(Records from a data source)
========================================

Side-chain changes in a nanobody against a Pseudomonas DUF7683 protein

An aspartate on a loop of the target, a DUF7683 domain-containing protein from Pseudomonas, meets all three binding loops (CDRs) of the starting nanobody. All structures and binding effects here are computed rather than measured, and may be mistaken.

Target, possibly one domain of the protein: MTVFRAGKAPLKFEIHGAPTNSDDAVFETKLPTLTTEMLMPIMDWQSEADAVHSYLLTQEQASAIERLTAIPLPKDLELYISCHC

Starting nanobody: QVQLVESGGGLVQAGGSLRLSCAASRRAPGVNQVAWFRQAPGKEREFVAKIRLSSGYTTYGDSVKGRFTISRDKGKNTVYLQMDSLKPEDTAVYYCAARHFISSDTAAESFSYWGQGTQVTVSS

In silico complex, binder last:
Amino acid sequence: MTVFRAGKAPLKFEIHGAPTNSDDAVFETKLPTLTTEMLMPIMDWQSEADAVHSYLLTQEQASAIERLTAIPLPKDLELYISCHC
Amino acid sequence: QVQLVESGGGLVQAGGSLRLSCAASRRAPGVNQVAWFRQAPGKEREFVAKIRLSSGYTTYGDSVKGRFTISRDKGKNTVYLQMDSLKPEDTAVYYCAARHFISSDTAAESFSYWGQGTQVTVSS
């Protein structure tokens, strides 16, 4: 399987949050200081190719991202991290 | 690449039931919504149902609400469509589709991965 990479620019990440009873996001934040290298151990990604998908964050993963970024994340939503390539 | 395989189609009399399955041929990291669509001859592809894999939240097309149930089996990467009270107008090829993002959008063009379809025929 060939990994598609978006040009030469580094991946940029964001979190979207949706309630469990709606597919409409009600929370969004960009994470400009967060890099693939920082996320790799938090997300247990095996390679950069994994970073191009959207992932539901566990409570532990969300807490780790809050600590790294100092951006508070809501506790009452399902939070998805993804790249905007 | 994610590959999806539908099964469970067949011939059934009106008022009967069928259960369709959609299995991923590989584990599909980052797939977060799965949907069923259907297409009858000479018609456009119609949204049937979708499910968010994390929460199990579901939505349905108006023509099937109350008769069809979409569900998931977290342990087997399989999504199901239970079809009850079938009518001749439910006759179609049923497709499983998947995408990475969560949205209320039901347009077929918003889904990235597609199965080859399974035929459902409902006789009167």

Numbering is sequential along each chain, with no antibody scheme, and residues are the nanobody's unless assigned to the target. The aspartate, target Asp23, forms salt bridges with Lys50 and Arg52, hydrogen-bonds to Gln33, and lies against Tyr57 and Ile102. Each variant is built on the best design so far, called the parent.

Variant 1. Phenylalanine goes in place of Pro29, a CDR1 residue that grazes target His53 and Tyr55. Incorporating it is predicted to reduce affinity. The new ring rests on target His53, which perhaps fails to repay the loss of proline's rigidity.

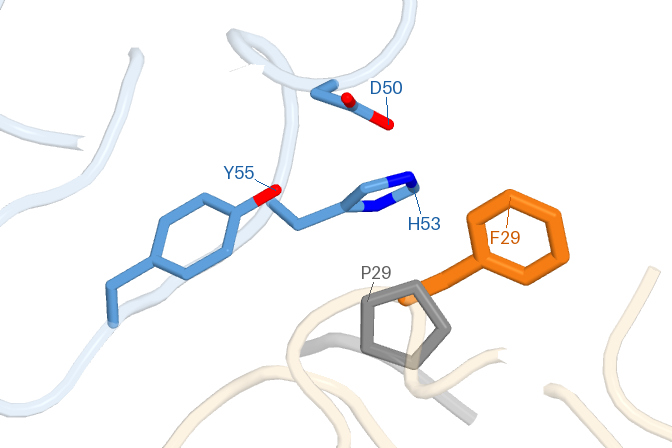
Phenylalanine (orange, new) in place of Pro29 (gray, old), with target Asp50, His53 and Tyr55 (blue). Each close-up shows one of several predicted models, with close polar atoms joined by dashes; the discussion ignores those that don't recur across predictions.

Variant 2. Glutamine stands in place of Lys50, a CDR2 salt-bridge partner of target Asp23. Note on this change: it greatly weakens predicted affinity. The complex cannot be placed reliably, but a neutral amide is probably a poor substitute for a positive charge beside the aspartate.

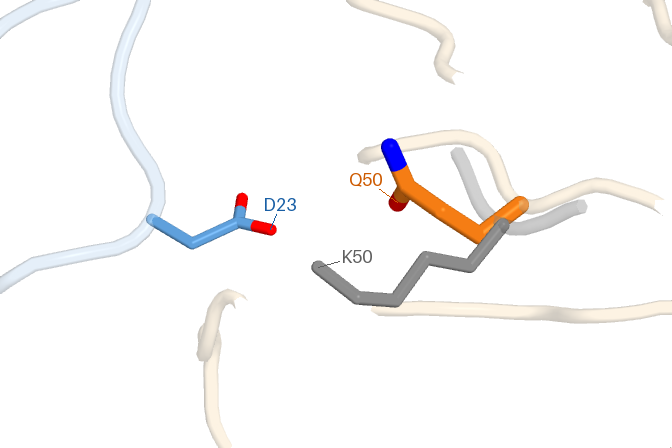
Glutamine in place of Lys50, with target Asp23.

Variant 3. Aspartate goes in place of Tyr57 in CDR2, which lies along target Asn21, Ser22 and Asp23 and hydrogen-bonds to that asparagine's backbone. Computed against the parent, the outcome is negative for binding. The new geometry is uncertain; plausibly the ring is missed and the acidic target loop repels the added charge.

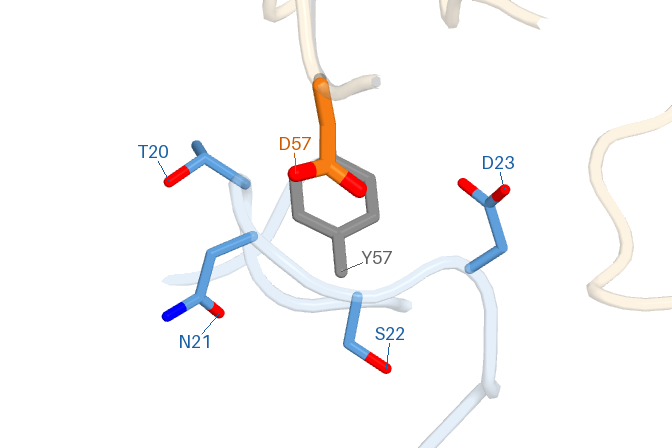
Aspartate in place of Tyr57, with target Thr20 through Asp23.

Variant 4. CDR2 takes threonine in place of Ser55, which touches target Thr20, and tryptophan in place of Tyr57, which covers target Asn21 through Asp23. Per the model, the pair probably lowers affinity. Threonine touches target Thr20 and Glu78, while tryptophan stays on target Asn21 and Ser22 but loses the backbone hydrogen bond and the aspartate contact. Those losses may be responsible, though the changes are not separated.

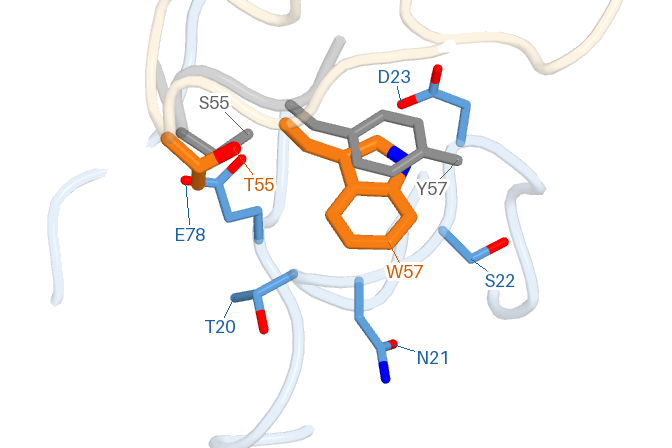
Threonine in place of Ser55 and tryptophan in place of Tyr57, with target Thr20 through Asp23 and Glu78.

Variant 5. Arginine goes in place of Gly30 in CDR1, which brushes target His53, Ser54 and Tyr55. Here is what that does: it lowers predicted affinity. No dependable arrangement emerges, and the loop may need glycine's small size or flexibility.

========================================

- [DIRECTIONS]: What you return should be the lines from the start of the data through the line with "An aspartate on", quoted exactly and nothing more.

- [ANSWER FOR THIS EXERCISE]:
Side-chain changes in a nanobody against a Pseudomonas DUF7683 protein

An aspartate on a loop of the target, a DUF7683 domain-containing protein from Pseudomonas, meets all three binding loops (CDRs) of the starting nanobody. All structures and binding effects here are computed rather than measured, and may be mistaken.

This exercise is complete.